SEI markets tax-exempt, money market mutual funds.

SEI Corp. has given birth to its own fund family targeted toward retail investors after more than three years of playing stepparent to the propriety mutual funds of banks.

With the launch of ProVantage Funds, SEI, an investment-services firm, is now marketing retail mutual funds under its own name. However, the funds will be managed by outside advisers.

The ProVantage Fund family offers three intermediate maturity tax-exempt funds and two money market funds. The intermediate funds consist of a national fund, and funds for Pennsylvania and Massachusetts. There are also national and California money market funds.

The ProVantage Funds actually are a new class of shares for existing SEI institutional mutual funds, said Dennis J. McGonigle, senior vice president of mutual funds for SEI.

The institutional funds are no-load products for which investors do not pay a sales fee to purchases shares of the fund. However, for the ProVantage Funds, investors will be assessed a front-end load, making the funds the first offered by SEI to assess a sales fee, McGonigle said.

The ProVantage Funds include fixed-income, equity, and money market offerings, and will be sold through financial intermediaries, such as banks and financial planners.

Officials at SEI, which is based in Wayne, Pa., said they created the fund family to meet the needs of a wider range of investors, particularly those with less to invest.

"Over the years, we've had a lot of requests for products that would meet the needs of people other than high-net-worth investors," said Bert Dalby, marketing manager for ProVantage.

"What's critical now in terms of timing is that non-bank marketers have become aware of the needs of this group," said Richard E. Lieb, president of SEI Investment Services.

Convinced that there is a "huge need" for top quality funds, SEI decided that "limiting ourselves to the high end of the market wasn't the right thing to do right now," Dalby said.

As a mutual fund sponsor that administers more than $37 billion in assets, SEI has helped client banks establish and operate mutual fund families since 1981. The company has been offering its own institutional mutual funds for slightly more than three years.

In creating its retail offerings, SEI is "packaging investment solutions," especially for smaller clients who do not have proprietary funds that meet all of their customers' requirements, Lieb said.

The firm's larger clients, which include Banc One Corp., SunTrust Banks, Midlantic Corp., and United Jersey Banks, do not need SEI's mutual funds, Lieb said. So SEI is gearing its products primarily toward small and medium-sized banks.

Lieb worries that some clients may think their territory is being invaded by the new funds. "We believe it's a mistake for banks to say: ~You're competing with us,'" he said. "They are still thinking they're selling CDs."

Nonbank mutual fund providers, such as Fidelity and Merrill Lynch, are their real competition, Lieb said.

Initially, SEI's family includes eight of its 30 institutional-class funds. Fees for the funds range from no-load for money market funds to 5% for equity funds.

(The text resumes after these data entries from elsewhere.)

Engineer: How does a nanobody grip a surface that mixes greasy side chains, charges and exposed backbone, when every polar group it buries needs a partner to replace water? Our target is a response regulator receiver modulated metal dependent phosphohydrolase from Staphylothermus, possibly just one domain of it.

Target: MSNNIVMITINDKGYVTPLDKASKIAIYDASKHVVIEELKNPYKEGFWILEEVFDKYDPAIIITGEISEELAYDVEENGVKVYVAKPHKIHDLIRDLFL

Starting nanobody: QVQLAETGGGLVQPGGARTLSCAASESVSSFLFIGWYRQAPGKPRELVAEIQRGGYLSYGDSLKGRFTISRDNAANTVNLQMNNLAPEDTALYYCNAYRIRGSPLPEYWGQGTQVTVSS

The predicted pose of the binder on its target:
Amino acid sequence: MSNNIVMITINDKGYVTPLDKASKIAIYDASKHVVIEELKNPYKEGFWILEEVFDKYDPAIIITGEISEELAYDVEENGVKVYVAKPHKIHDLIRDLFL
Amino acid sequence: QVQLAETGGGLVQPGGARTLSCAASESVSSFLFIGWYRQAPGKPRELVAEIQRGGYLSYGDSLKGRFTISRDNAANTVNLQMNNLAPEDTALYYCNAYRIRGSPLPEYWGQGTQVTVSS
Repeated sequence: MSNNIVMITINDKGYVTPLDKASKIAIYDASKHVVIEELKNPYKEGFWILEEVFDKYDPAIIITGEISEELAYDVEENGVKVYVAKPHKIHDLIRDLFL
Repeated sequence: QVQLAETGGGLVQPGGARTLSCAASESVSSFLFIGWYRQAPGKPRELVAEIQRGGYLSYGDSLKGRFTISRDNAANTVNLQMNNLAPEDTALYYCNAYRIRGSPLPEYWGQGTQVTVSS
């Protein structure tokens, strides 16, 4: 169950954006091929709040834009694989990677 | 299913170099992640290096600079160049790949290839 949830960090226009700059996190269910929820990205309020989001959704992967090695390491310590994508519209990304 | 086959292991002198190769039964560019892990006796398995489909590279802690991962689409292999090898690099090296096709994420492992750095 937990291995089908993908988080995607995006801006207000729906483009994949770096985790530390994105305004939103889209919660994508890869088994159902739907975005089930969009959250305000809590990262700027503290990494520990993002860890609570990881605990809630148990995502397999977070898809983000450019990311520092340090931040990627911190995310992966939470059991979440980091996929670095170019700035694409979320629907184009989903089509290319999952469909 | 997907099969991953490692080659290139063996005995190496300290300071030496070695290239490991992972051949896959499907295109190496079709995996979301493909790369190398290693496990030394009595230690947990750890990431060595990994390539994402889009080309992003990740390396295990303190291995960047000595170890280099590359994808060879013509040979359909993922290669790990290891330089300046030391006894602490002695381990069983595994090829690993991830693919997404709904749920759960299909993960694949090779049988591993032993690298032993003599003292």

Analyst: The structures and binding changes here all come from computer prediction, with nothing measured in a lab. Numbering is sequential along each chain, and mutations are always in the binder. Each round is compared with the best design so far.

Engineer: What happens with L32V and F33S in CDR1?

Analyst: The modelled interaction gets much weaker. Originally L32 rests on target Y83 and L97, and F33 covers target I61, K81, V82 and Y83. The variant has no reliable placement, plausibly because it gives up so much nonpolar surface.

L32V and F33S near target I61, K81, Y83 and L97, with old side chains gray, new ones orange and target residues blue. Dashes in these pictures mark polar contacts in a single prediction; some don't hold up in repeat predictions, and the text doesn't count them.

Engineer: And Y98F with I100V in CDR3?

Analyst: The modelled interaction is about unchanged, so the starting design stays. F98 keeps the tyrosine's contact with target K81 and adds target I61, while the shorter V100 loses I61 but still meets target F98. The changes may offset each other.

More funds are planned for the future. "As we better understand the needs of our clients we'll try to offer integrated and packaged solutions," Lieb said.

For example, ProVantage's marketing manager anticipates introducing additional tax-free products within a year.

The company may add more single-state funds and possibly a fund with a maturity that falls in between that of its intermediate funds, which have average maturities of three to ten years and its money market funds, which have a maximum maturity of no more than 90 days, McGonigle said.

The firm is also considering whether to launch a long-term municipal bond fund, he added.

Kalen Holliday is a reporter with the American Banker, a sister publication of The Bond Buyer, Sharon R. King contributed to this article.